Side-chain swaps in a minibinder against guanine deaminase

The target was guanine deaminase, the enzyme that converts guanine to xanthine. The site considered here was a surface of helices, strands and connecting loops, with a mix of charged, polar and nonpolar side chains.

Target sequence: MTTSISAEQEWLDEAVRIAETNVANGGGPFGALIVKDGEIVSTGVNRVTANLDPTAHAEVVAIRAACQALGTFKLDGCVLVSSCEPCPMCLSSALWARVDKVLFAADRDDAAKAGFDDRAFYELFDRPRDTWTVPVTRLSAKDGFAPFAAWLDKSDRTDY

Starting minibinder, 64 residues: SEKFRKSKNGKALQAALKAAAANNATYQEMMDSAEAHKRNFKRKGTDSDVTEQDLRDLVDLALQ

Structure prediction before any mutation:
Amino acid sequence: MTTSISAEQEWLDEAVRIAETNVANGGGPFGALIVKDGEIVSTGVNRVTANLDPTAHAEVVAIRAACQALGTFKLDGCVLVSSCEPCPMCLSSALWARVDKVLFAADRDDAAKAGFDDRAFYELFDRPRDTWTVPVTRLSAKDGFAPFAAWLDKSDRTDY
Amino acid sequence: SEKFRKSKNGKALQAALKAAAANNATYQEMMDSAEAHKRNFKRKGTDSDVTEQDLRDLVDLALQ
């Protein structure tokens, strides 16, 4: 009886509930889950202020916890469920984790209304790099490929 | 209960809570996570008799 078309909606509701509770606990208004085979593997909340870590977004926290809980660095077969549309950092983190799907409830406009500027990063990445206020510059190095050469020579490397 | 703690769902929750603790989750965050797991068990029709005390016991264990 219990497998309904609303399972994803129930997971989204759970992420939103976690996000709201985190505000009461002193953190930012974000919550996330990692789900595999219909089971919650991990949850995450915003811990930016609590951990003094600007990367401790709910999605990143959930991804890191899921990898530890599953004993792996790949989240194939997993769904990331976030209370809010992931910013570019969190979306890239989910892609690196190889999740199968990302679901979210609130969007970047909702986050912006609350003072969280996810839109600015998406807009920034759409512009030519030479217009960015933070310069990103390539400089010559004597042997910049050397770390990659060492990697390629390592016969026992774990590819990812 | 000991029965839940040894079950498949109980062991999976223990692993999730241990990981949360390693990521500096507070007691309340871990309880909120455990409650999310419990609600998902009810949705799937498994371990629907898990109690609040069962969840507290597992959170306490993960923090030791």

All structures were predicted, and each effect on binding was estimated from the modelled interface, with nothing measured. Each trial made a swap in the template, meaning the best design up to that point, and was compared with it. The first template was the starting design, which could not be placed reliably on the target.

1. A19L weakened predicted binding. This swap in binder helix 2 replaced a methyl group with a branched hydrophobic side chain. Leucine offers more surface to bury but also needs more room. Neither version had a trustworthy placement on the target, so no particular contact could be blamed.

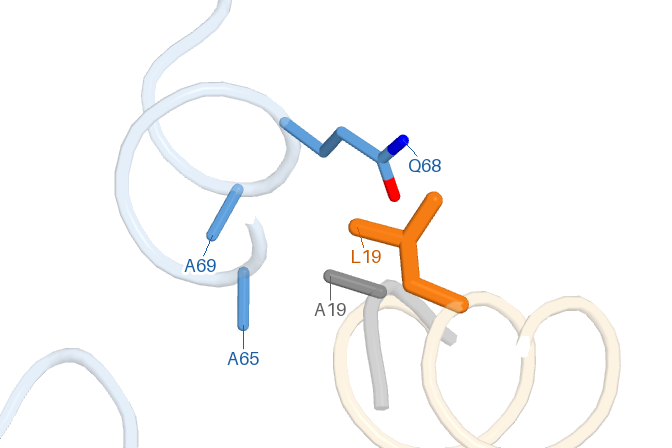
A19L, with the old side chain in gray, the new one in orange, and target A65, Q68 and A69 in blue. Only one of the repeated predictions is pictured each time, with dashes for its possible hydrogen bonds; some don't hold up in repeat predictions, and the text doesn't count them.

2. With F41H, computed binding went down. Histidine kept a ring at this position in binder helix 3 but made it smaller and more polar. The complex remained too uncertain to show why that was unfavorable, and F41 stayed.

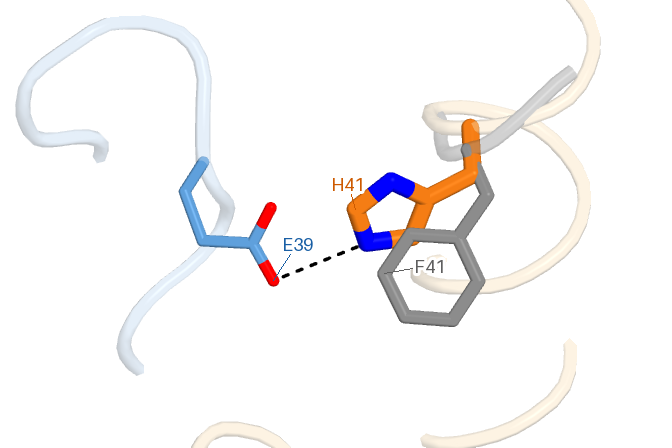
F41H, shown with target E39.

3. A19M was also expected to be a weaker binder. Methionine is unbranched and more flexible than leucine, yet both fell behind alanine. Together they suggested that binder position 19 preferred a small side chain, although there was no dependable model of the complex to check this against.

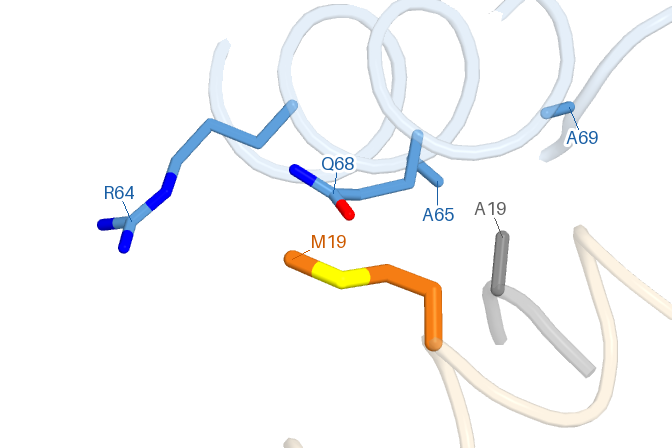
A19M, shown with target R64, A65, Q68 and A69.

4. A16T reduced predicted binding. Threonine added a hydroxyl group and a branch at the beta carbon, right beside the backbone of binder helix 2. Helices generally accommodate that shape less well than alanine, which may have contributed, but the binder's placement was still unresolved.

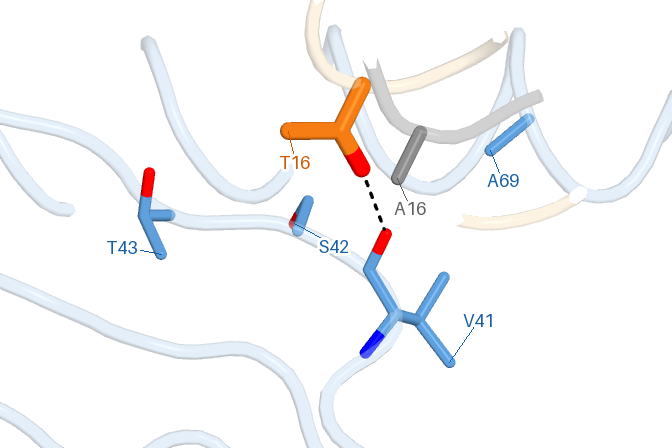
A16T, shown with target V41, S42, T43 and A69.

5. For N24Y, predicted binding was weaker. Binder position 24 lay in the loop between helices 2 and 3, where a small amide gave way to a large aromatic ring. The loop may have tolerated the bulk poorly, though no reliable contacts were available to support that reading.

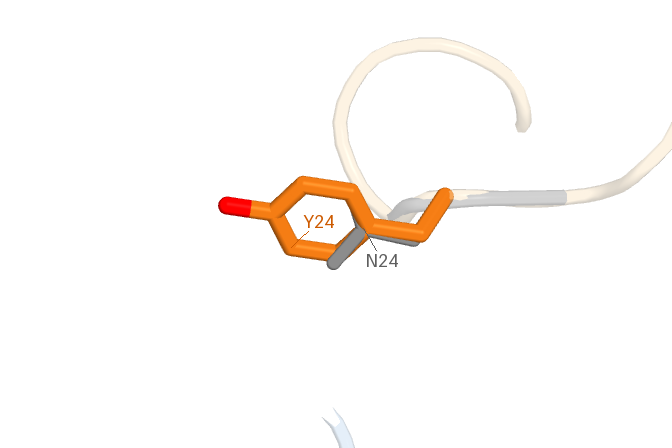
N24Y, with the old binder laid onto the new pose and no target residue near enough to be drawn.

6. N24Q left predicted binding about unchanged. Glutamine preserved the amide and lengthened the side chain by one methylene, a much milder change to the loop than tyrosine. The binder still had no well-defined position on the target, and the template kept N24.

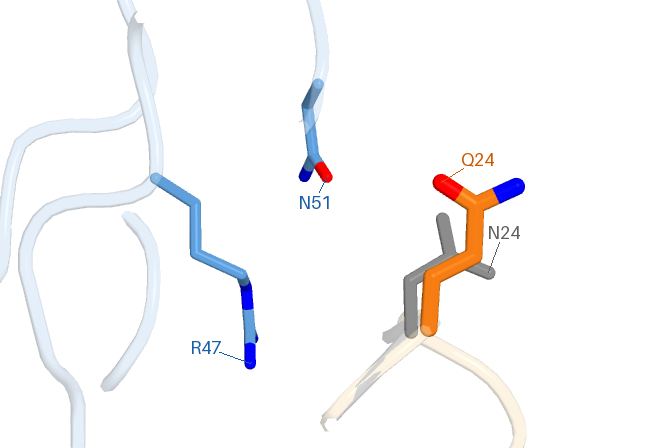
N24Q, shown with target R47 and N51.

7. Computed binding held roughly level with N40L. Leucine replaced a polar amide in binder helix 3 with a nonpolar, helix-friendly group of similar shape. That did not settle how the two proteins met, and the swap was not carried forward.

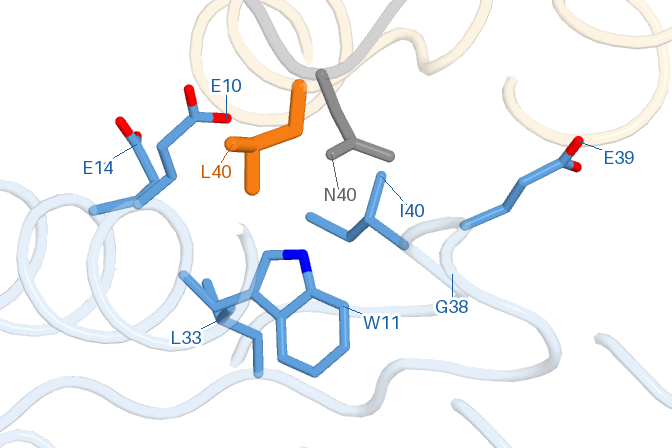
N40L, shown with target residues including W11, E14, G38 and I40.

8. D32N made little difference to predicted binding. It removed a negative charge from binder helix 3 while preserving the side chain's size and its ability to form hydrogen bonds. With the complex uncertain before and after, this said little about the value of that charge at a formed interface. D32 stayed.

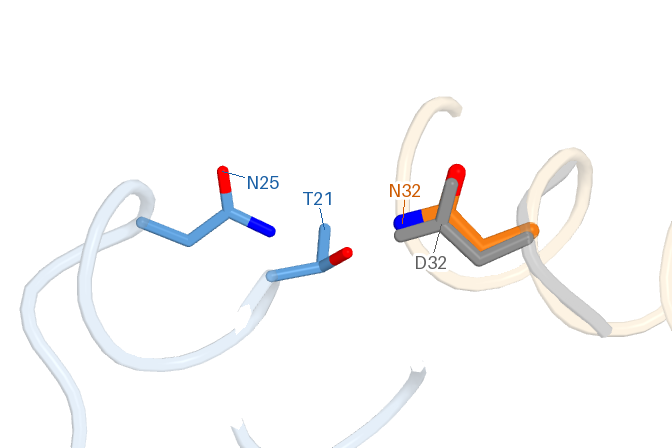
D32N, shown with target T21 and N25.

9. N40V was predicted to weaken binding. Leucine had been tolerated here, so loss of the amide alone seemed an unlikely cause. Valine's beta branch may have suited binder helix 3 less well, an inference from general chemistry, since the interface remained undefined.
-----
Show every line of the material above in which "guanine" is present.

Answer to this exercise -
Side-chain swaps in a minibinder against guanine deaminase
The target was guanine deaminase, the enzyme that converts guanine to xanthine. The site considered here was a surface of helices, strands and connecting loops, with a mix of charged, polar and nonpolar side chains.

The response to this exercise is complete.